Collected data
"""

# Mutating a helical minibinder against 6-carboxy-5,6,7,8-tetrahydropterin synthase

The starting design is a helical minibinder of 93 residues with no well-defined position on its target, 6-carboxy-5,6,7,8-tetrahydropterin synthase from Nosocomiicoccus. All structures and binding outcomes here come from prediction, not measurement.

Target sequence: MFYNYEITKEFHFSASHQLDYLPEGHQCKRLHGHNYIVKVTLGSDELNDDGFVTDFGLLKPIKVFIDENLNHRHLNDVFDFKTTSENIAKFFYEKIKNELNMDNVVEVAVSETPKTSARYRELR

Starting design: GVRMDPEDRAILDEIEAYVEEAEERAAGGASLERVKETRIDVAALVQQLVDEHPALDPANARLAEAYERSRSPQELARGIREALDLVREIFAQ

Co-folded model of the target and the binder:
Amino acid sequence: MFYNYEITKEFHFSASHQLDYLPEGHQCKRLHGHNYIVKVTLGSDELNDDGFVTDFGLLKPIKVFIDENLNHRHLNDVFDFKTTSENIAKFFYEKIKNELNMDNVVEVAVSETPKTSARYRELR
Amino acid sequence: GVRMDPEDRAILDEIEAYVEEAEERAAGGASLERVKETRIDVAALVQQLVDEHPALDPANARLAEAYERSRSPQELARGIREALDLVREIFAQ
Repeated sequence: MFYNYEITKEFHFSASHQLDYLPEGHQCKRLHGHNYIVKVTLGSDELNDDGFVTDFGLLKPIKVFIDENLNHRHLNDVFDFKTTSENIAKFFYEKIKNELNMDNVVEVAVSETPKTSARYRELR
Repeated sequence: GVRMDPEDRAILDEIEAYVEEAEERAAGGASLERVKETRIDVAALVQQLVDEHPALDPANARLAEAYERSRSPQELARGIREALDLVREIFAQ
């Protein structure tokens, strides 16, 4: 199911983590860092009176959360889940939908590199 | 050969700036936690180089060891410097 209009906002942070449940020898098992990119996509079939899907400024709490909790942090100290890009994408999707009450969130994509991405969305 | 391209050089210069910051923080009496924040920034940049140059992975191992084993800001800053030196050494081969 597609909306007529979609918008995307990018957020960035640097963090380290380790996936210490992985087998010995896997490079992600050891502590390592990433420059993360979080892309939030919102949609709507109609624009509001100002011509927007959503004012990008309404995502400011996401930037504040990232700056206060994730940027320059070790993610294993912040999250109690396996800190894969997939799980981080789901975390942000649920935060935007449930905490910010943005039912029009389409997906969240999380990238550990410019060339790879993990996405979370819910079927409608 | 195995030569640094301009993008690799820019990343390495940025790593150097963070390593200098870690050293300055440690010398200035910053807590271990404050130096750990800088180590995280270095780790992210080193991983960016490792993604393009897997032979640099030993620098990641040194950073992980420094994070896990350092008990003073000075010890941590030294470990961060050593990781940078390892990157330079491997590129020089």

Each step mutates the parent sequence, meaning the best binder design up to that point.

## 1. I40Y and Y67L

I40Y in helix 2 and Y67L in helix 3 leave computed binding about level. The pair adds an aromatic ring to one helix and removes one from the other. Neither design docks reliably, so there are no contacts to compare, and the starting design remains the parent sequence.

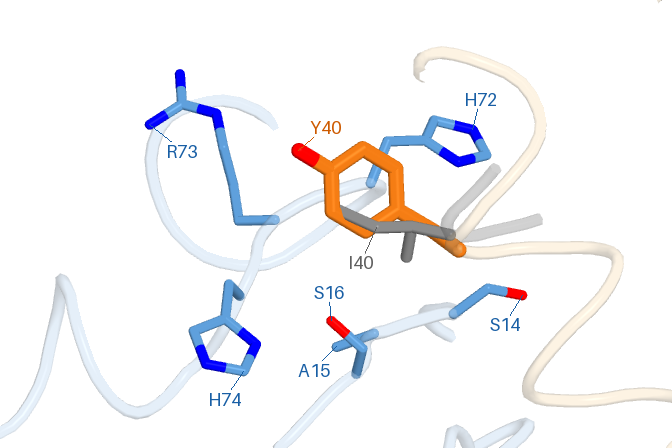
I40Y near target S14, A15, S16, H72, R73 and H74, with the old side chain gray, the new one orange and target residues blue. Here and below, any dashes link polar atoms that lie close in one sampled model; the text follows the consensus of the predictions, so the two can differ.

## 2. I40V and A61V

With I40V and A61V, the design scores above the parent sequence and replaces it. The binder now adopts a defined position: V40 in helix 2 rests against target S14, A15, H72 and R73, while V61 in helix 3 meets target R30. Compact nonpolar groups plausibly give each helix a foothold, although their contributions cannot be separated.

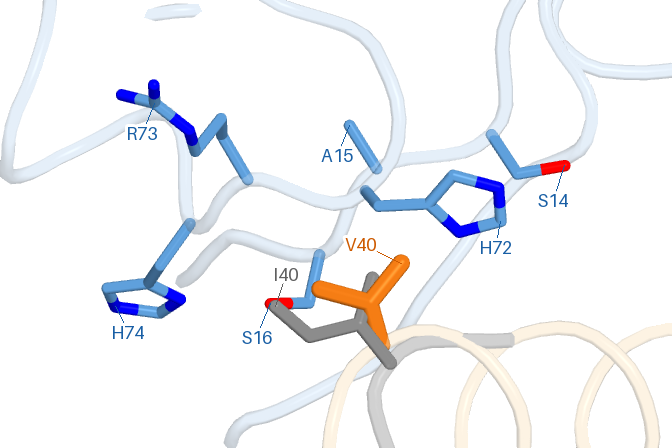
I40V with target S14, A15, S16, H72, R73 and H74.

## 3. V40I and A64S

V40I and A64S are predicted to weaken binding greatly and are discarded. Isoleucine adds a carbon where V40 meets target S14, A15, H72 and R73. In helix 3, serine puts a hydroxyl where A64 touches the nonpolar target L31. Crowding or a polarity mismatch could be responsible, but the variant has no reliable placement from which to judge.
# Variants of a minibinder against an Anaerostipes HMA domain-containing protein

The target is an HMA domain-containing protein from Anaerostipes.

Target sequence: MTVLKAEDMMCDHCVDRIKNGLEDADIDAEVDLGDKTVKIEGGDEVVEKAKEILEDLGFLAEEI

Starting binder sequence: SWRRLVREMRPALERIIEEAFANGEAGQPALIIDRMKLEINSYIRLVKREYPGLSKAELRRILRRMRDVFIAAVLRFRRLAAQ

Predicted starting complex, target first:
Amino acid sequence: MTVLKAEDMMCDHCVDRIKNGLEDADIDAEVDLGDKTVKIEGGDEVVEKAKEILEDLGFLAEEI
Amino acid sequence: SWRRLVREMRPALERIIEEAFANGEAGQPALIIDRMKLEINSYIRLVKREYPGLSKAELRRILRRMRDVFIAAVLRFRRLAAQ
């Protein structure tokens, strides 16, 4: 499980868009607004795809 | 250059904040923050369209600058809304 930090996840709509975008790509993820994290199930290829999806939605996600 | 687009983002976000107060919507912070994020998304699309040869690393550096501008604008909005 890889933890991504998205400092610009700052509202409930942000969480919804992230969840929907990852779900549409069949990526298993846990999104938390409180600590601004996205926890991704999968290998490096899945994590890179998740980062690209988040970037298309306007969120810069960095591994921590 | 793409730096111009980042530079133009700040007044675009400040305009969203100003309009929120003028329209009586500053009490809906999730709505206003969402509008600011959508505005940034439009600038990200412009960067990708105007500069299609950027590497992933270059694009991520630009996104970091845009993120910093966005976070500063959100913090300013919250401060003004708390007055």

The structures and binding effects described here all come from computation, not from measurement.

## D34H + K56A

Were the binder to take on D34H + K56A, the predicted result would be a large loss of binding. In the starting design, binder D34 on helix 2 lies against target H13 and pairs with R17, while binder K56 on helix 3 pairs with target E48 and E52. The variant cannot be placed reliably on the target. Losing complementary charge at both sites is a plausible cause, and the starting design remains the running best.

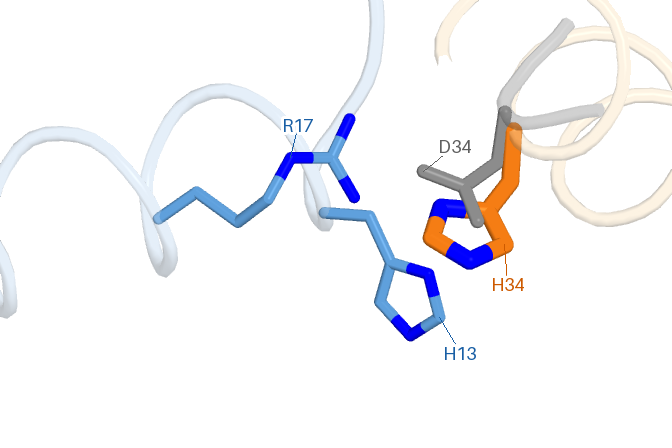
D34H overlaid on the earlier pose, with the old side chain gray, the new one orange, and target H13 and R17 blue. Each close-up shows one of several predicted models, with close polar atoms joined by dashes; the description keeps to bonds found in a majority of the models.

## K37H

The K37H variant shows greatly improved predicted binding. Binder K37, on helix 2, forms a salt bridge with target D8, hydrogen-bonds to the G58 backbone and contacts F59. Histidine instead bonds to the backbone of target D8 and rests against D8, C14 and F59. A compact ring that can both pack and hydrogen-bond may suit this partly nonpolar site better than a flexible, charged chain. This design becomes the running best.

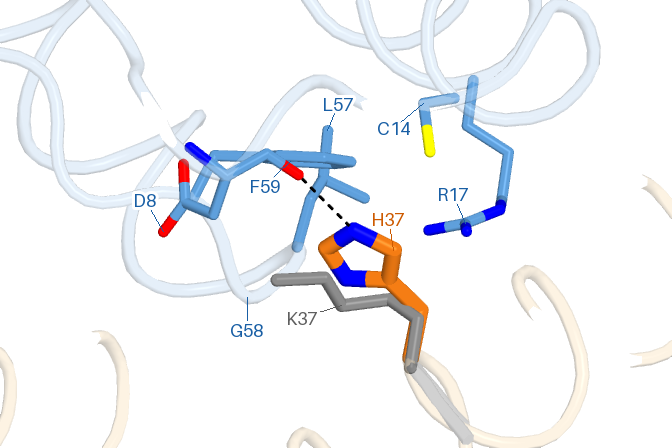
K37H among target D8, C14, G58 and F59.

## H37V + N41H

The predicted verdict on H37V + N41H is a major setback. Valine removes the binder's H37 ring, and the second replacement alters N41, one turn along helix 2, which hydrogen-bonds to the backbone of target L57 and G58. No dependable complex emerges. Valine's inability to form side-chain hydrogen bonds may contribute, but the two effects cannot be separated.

"""

§ **WHAT THE TASK ASKS**
Since the pictures don't belong in the copy, copy only the rest of the entries above exactly.

§ **EXERCISE SOLUTION**
# Mutating a helical minibinder against 6-carboxy-5,6,7,8-tetrahydropterin synthase

The starting design is a helical minibinder of 93 residues with no well-defined position on its target, 6-carboxy-5,6,7,8-tetrahydropterin synthase from Nosocomiicoccus. All structures and binding outcomes here come from prediction, not measurement.

Target sequence: MFYNYEITKEFHFSASHQLDYLPEGHQCKRLHGHNYIVKVTLGSDELNDDGFVTDFGLLKPIKVFIDENLNHRHLNDVFDFKTTSENIAKFFYEKIKNELNMDNVVEVAVSETPKTSARYRELR

Starting design: GVRMDPEDRAILDEIEAYVEEAEERAAGGASLERVKETRIDVAALVQQLVDEHPALDPANARLAEAYERSRSPQELARGIREALDLVREIFAQ

Co-folded model of the target and the binder:
Amino acid sequence: MFYNYEITKEFHFSASHQLDYLPEGHQCKRLHGHNYIVKVTLGSDELNDDGFVTDFGLLKPIKVFIDENLNHRHLNDVFDFKTTSENIAKFFYEKIKNELNMDNVVEVAVSETPKTSARYRELR
Amino acid sequence: GVRMDPEDRAILDEIEAYVEEAEERAAGGASLERVKETRIDVAALVQQLVDEHPALDPANARLAEAYERSRSPQELARGIREALDLVREIFAQ
Repeated sequence: MFYNYEITKEFHFSASHQLDYLPEGHQCKRLHGHNYIVKVTLGSDELNDDGFVTDFGLLKPIKVFIDENLNHRHLNDVFDFKTTSENIAKFFYEKIKNELNMDNVVEVAVSETPKTSARYRELR
Repeated sequence: GVRMDPEDRAILDEIEAYVEEAEERAAGGASLERVKETRIDVAALVQQLVDEHPALDPANARLAEAYERSRSPQELARGIREALDLVREIFAQ
């Protein structure tokens, strides 16, 4: 199911983590860092009176959360889940939908590199 | 050969700036936690180089060891410097 209009906002942070449940020898098992990119996509079939899907400024709490909790942090100290890009994408999707009450969130994509991405969305 | 391209050089210069910051923080009496924040920034940049140059992975191992084993800001800053030196050494081969 597609909306007529979609918008995307990018957020960035640097963090380290380790996936210490992985087998010995896997490079992600050891502590390592990433420059993360979080892309939030919102949609709507109609624009509001100002011509927007959503004012990008309404995502400011996401930037504040990232700056206060994730940027320059070790993610294993912040999250109690396996800190894969997939799980981080789901975390942000649920935060935007449930905490910010943005039912029009389409997906969240999380990238550990410019060339790879993990996405979370819910079927409608 | 195995030569640094301009993008690799820019990343390495940025790593150097963070390593200098870690050293300055440690010398200035910053807590271990404050130096750990800088180590995280270095780790992210080193991983960016490792993604393009897997032979640099030993620098990641040194950073992980420094994070896990350092008990003073000075010890941590030294470990961060050593990781940078390892990157330079491997590129020089």

Each step mutates the parent sequence, meaning the best binder design up to that point.

## 1. I40Y and Y67L

I40Y in helix 2 and Y67L in helix 3 leave computed binding about level. The pair adds an aromatic ring to one helix and removes one from the other. Neither design docks reliably, so there are no contacts to compare, and the starting design remains the parent sequence.

I40Y near target S14, A15, S16, H72, R73 and H74, with the old side chain gray, the new one orange and target residues blue. Here and below, any dashes link polar atoms that lie close in one sampled model; the text follows the consensus of the predictions, so the two can differ.

## 2. I40V and A61V

With I40V and A61V, the design scores above the parent sequence and replaces it. The binder now adopts a defined position: V40 in helix 2 rests against target S14, A15, H72 and R73, while V61 in helix 3 meets target R30. Compact nonpolar groups plausibly give each helix a foothold, although their contributions cannot be separated.

I40V with target S14, A15, S16, H72, R73 and H74.

## 3. V40I and A64S

V40I and A64S are predicted to weaken binding greatly and are discarded. Isoleucine adds a carbon where V40 meets target S14, A15, H72 and R73. In helix 3, serine puts a hydroxyl where A64 touches the nonpolar target L31. Crowding or a polarity mismatch could be responsible, but the variant has no reliable placement from which to judge.
# Variants of a minibinder against an Anaerostipes HMA domain-containing protein

The target is an HMA domain-containing protein from Anaerostipes.

Target sequence: MTVLKAEDMMCDHCVDRIKNGLEDADIDAEVDLGDKTVKIEGGDEVVEKAKEILEDLGFLAEEI

Starting binder sequence: SWRRLVREMRPALERIIEEAFANGEAGQPALIIDRMKLEINSYIRLVKREYPGLSKAELRRILRRMRDVFIAAVLRFRRLAAQ

Predicted starting complex, target first:
Amino acid sequence: MTVLKAEDMMCDHCVDRIKNGLEDADIDAEVDLGDKTVKIEGGDEVVEKAKEILEDLGFLAEEI
Amino acid sequence: SWRRLVREMRPALERIIEEAFANGEAGQPALIIDRMKLEINSYIRLVKREYPGLSKAELRRILRRMRDVFIAAVLRFRRLAAQ
């Protein structure tokens, strides 16, 4: 499980868009607004795809 | 250059904040923050369209600058809304 930090996840709509975008790509993820994290199930290829999806939605996600 | 687009983002976000107060919507912070994020998304699309040869690393550096501008604008909005 890889933890991504998205400092610009700052509202409930942000969480919804992230969840929907990852779900549409069949990526298993846990999104938390409180600590601004996205926890991704999968290998490096899945994590890179998740980062690209988040970037298309306007969120810069960095591994921590 | 793409730096111009980042530079133009700040007044675009400040305009969203100003309009929120003028329209009586500053009490809906999730709505206003969402509008600011959508505005940034439009600038990200412009960067990708105007500069299609950027590497992933270059694009991520630009996104970091845009993120910093966005976070500063959100913090300013919250401060003004708390007055």

The structures and binding effects described here all come from computation, not from measurement.

## D34H + K56A

Were the binder to take on D34H + K56A, the predicted result would be a large loss of binding. In the starting design, binder D34 on helix 2 lies against target H13 and pairs with R17, while binder K56 on helix 3 pairs with target E48 and E52. The variant cannot be placed reliably on the target. Losing complementary charge at both sites is a plausible cause, and the starting design remains the running best.

D34H overlaid on the earlier pose, with the old side chain gray, the new one orange, and target H13 and R17 blue. Each close-up shows one of several predicted models, with close polar atoms joined by dashes; the description keeps to bonds found in a majority of the models.

## K37H

The K37H variant shows greatly improved predicted binding. Binder K37, on helix 2, forms a salt bridge with target D8, hydrogen-bonds to the G58 backbone and contacts F59. Histidine instead bonds to the backbone of target D8 and rests against D8, C14 and F59. A compact ring that can both pack and hydrogen-bond may suit this partly nonpolar site better than a flexible, charged chain. This design becomes the running best.

K37H among target D8, C14, G58 and F59.

## H37V + N41H

The predicted verdict on H37V + N41H is a major setback. Valine removes the binder's H37 ring, and the second replacement alters N41, one turn along helix 2, which hydrogen-bonds to the backbone of target L57 and G58. No dependable complex emerges. Valine's inability to form side-chain hydrogen bonds may contribute, but the two effects cannot be separated.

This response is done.